Zoe Howard was a final witness for Veronica:
Even I didn’t think she’d win it! But in my brain, at the time, I thought the children need their mother. However she is feeling, whatever. I just thought they were much better with their mother, who’s at home, rather than with John, who’s gambling. So I was happy to do it. I wanted to help, I was fond of Veronica then. I was twenty-two, I didn’t have children, but you think of the mother as looking after them. And then at the same time I never thought she’d win, because of her… whatever she had.
I saw John in Annabel’s, a few weeks later, and I was quite nervous. But he said hello – we didn’t say very much. But he did smile, he did say hello.

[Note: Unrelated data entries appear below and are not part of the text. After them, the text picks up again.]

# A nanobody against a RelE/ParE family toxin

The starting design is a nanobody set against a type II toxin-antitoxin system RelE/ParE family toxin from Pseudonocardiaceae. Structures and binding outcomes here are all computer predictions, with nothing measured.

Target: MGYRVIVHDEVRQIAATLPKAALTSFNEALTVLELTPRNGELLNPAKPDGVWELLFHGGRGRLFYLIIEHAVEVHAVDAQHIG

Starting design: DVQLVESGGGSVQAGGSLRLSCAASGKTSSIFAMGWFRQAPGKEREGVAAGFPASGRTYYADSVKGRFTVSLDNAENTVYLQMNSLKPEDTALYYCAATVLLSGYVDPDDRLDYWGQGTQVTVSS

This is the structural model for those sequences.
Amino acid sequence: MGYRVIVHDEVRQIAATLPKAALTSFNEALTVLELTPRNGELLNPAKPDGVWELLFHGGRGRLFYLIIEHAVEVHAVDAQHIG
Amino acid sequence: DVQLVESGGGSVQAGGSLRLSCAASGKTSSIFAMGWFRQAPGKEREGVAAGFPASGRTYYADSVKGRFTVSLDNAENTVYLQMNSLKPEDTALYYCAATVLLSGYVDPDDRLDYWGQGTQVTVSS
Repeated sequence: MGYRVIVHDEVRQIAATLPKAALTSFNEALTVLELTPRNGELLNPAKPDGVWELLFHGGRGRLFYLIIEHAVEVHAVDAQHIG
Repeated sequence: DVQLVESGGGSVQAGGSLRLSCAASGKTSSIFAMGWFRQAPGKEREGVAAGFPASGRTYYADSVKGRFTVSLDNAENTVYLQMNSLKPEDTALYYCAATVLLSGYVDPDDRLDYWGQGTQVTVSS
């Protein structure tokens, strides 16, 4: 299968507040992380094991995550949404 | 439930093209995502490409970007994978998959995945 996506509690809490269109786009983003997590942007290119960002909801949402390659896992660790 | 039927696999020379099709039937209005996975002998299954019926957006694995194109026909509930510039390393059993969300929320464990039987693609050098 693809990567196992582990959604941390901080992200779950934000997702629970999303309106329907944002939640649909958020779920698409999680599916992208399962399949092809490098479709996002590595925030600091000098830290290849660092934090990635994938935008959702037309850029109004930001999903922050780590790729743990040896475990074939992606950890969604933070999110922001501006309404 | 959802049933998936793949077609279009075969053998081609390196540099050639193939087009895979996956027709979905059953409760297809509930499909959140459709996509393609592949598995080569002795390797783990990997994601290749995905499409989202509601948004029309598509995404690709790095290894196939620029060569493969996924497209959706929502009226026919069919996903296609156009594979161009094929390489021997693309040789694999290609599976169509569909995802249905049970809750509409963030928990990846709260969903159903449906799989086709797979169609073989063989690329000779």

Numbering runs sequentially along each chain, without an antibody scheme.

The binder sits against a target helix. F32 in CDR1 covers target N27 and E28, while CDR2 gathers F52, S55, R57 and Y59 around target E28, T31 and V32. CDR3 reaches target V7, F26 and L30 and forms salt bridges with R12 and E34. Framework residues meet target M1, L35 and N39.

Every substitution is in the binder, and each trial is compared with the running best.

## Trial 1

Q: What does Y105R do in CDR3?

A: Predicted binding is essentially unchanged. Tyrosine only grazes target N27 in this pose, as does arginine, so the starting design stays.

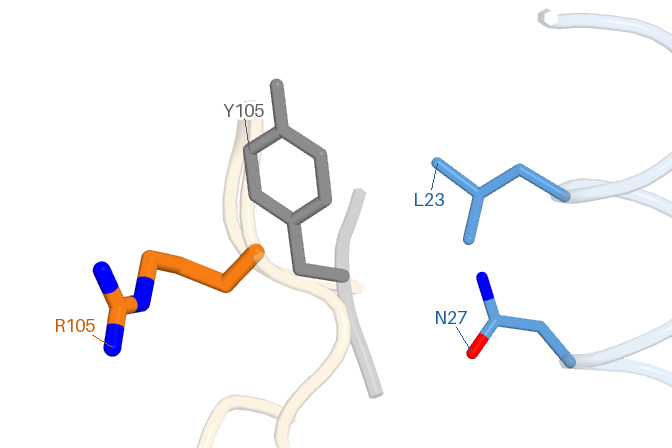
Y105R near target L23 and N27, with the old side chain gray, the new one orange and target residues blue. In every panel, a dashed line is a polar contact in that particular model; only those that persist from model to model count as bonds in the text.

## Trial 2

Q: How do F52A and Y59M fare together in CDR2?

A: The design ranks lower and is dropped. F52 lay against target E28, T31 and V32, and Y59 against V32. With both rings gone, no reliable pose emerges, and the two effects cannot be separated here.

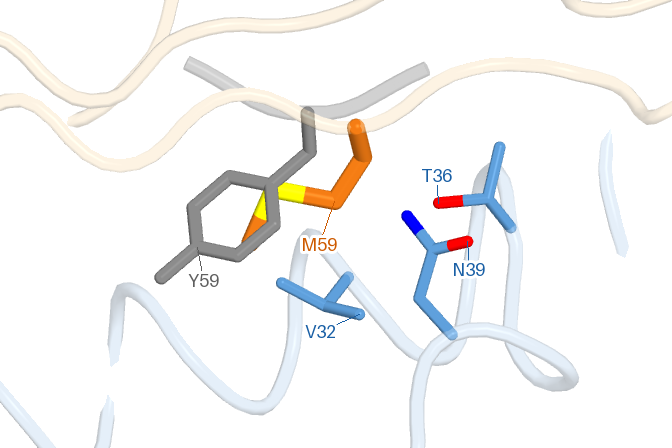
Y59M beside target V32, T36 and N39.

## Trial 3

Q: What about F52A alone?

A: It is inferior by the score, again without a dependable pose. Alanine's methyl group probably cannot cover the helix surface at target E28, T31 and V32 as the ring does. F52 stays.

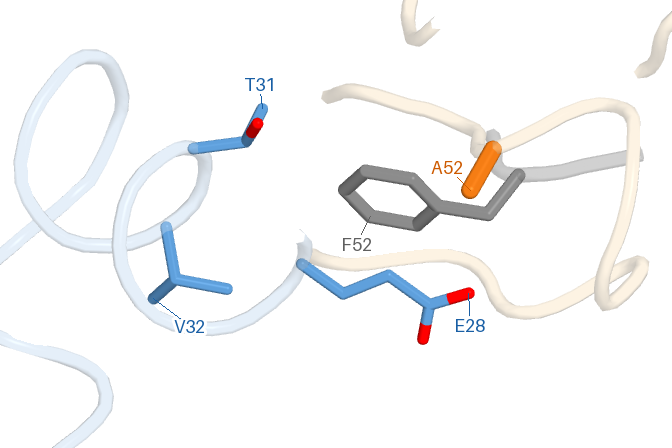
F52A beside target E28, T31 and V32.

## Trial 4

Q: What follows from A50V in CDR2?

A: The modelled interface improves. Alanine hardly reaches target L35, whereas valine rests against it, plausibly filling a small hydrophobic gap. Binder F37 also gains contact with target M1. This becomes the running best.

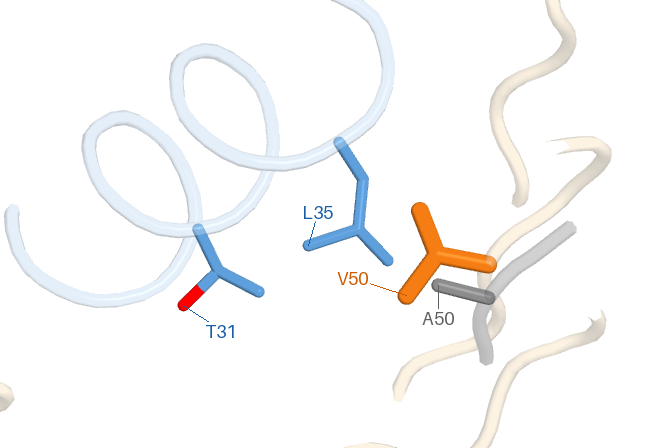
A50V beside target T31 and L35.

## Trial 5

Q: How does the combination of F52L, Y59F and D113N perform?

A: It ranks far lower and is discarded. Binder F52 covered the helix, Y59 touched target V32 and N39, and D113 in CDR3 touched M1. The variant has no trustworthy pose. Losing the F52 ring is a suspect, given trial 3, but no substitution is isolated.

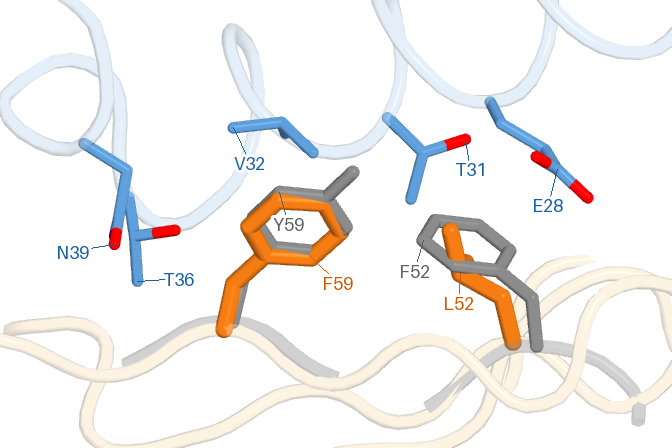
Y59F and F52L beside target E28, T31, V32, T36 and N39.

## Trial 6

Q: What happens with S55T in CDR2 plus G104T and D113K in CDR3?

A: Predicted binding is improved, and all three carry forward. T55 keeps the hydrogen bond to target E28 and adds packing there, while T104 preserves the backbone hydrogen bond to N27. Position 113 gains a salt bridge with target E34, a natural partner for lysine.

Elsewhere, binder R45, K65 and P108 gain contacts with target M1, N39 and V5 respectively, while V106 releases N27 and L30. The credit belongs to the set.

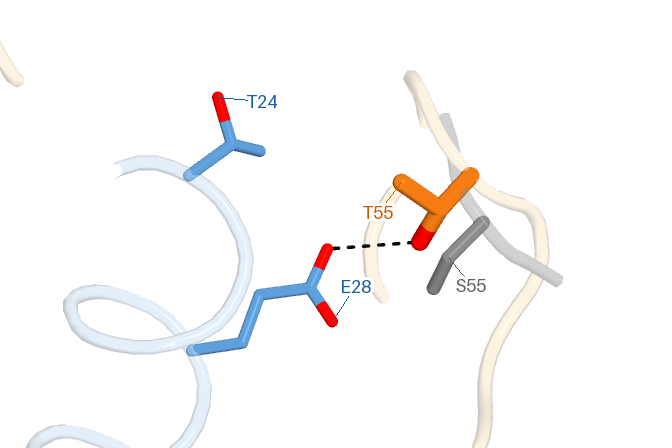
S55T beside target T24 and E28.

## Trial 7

Against this, on Lucan’s side, were affidavits from Kait and other family members; testimony from friends, from Lilian Jenkins, from the children’s headmistresses; and tape recordings made by Lucan of conversations with his wife. Although Christina and her mother were ostensibly pro-Veronica, what they said was actually very guarded. Given that Lucan was backed by the evidence that had gained him the highly unusual ex parte application, his was, logically, a winning case.